**Task statement:** Within the entries that follow, show each line where the word "rested" occurs.

[Stored items from a collection]
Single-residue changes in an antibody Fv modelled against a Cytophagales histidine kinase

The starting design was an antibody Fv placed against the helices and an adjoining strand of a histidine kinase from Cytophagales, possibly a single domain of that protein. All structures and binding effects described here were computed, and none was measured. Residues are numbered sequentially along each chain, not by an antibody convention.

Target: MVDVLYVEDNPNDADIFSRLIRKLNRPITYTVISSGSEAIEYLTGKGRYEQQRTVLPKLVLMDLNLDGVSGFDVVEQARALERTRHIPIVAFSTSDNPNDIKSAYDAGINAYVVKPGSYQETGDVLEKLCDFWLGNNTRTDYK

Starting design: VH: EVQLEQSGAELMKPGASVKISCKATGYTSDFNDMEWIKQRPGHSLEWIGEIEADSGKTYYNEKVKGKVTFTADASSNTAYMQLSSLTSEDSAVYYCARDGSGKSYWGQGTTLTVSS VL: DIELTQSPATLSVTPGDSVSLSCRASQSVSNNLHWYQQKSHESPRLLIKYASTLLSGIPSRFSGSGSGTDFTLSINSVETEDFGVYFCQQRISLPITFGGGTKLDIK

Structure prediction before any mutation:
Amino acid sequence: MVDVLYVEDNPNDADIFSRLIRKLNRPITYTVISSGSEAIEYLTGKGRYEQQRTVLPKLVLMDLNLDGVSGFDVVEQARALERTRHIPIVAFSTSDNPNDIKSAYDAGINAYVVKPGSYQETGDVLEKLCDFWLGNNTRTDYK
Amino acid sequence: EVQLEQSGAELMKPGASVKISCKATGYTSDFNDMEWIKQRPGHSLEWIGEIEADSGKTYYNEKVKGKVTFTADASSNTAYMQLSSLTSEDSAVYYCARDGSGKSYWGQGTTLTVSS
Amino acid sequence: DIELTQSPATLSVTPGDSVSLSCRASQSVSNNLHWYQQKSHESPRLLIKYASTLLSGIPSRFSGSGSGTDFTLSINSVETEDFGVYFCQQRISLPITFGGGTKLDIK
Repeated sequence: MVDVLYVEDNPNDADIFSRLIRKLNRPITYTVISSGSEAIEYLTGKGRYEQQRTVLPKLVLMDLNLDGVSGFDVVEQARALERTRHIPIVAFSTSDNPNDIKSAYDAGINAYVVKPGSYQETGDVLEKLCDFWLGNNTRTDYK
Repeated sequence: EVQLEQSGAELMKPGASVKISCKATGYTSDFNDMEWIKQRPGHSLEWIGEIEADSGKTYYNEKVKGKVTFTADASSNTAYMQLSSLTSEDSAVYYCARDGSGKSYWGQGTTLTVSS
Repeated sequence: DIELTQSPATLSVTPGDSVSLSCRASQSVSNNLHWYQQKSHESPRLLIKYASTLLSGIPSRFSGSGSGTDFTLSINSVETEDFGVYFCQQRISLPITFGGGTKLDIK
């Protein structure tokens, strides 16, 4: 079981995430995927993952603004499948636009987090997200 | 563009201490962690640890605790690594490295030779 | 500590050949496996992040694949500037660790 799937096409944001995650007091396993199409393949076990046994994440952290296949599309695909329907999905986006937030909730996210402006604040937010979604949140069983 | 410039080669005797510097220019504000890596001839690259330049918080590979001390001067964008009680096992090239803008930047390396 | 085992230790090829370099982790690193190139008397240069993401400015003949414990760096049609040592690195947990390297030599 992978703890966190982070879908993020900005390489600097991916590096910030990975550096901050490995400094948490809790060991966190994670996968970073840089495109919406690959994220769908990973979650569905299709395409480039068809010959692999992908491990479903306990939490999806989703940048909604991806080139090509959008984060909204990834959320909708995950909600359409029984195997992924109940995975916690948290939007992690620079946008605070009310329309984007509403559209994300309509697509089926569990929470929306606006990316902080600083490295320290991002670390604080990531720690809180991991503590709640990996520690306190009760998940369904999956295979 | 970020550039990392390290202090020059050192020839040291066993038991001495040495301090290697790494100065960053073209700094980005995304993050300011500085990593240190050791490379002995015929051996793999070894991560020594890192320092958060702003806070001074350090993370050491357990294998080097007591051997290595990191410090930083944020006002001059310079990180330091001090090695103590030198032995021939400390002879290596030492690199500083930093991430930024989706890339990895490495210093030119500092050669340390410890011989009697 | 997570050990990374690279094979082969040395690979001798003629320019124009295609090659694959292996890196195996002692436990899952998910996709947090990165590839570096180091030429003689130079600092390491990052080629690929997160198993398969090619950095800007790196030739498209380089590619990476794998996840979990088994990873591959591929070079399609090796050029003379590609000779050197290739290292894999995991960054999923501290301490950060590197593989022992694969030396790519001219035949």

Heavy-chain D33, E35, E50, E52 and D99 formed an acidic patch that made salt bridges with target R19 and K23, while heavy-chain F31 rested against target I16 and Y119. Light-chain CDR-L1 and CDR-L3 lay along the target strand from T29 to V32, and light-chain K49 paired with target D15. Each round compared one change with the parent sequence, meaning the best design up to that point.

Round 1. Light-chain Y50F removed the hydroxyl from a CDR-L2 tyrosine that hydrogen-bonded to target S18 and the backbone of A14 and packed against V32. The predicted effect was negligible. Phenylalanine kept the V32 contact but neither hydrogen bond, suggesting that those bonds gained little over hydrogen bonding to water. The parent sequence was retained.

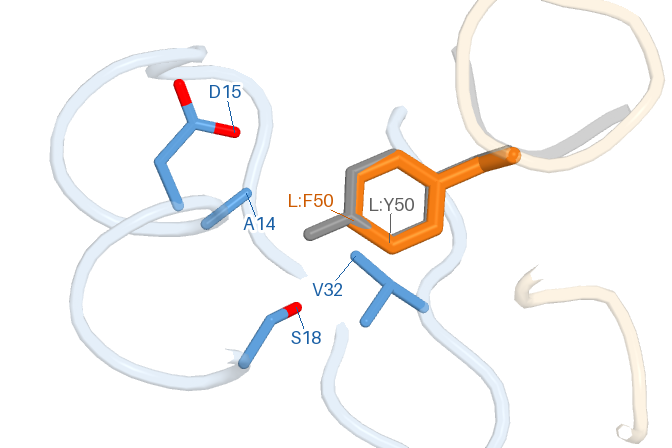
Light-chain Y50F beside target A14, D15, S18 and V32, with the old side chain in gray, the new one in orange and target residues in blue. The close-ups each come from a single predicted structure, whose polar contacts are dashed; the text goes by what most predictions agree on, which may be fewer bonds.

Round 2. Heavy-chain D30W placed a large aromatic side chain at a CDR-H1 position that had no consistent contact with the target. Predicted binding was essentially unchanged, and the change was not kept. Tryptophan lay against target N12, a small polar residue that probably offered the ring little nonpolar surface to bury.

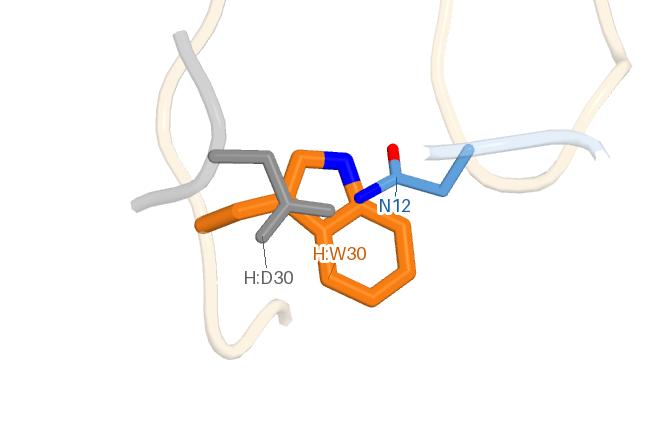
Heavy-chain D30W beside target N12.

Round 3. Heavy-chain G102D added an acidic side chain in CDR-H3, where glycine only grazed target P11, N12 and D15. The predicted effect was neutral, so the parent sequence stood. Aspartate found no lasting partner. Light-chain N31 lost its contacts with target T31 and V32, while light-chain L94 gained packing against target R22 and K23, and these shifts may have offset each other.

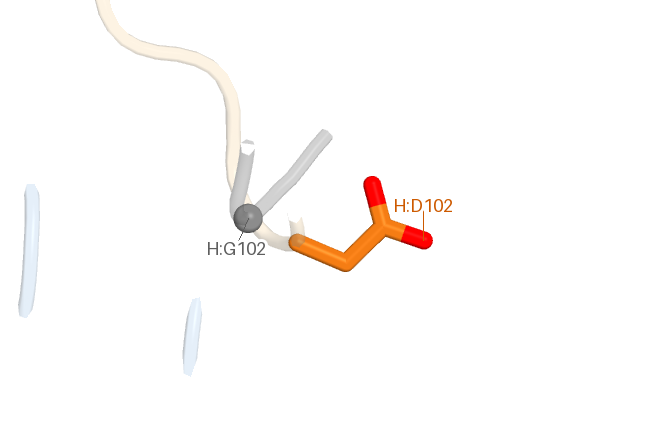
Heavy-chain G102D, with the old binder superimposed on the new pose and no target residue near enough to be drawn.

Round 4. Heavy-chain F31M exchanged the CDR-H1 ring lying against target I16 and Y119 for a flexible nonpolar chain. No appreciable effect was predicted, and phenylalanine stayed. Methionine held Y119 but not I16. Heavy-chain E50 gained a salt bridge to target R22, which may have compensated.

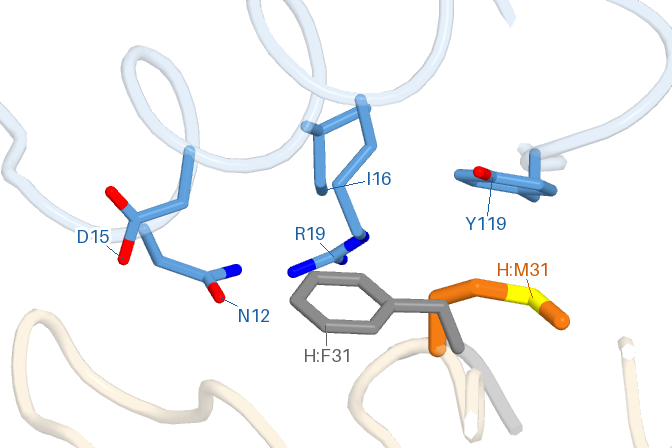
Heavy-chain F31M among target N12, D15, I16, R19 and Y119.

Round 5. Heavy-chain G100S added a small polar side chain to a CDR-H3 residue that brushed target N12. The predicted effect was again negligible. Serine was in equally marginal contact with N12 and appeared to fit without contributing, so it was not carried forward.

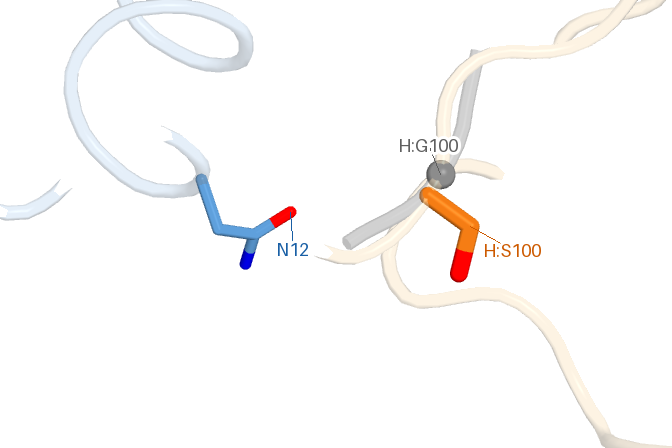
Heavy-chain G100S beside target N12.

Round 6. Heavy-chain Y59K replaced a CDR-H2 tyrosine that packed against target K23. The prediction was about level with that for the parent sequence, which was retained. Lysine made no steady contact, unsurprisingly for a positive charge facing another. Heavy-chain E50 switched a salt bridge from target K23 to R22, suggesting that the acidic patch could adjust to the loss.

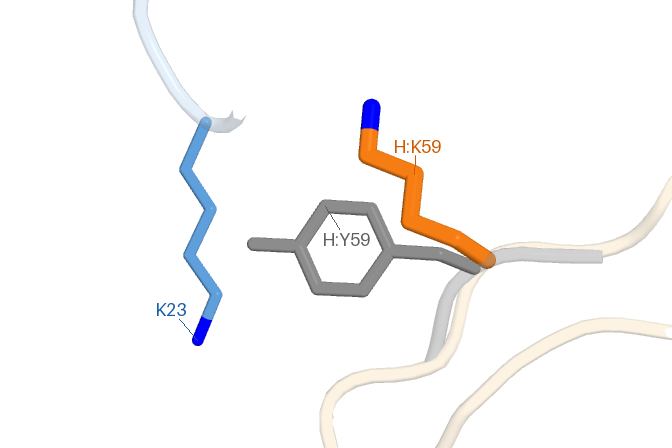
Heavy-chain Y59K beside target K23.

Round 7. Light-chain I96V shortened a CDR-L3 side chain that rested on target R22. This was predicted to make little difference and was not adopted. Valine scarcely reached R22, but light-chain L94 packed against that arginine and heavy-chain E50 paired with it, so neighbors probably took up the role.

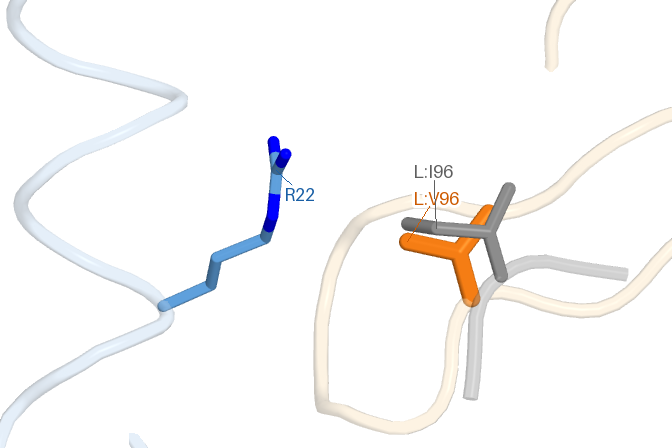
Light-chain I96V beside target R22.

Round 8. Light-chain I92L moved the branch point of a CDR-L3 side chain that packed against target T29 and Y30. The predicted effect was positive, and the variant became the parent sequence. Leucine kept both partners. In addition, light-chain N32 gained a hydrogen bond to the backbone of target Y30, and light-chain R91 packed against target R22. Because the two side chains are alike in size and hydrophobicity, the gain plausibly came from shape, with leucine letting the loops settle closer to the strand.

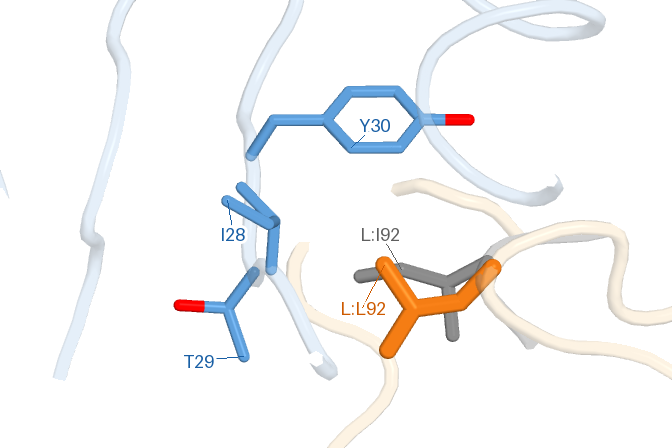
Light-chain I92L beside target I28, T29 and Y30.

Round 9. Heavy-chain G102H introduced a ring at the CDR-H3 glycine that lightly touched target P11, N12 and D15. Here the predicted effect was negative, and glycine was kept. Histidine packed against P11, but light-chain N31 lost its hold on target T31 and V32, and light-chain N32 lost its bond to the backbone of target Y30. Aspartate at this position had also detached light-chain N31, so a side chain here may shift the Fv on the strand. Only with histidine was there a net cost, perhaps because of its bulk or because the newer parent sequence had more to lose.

**Solution for this problem:**
Heavy-chain D33, E35, E50, E52 and D99 formed an acidic patch that made salt bridges with target R19 and K23, while heavy-chain F31 rested against target I16 and Y119. Light-chain CDR-L1 and CDR-L3 lay along the target strand from T29 to V32, and light-chain K49 paired with target D15. Each round compared one change with the parent sequence, meaning the best design up to that point.
Round 7. Light-chain I96V shortened a CDR-L3 side chain that rested on target R22. This was predicted to make little difference and was not adopted. Valine scarcely reached R22, but light-chain L94 packed against that arginine and heavy-chain E50 paired with it, so neighbors probably took up the role.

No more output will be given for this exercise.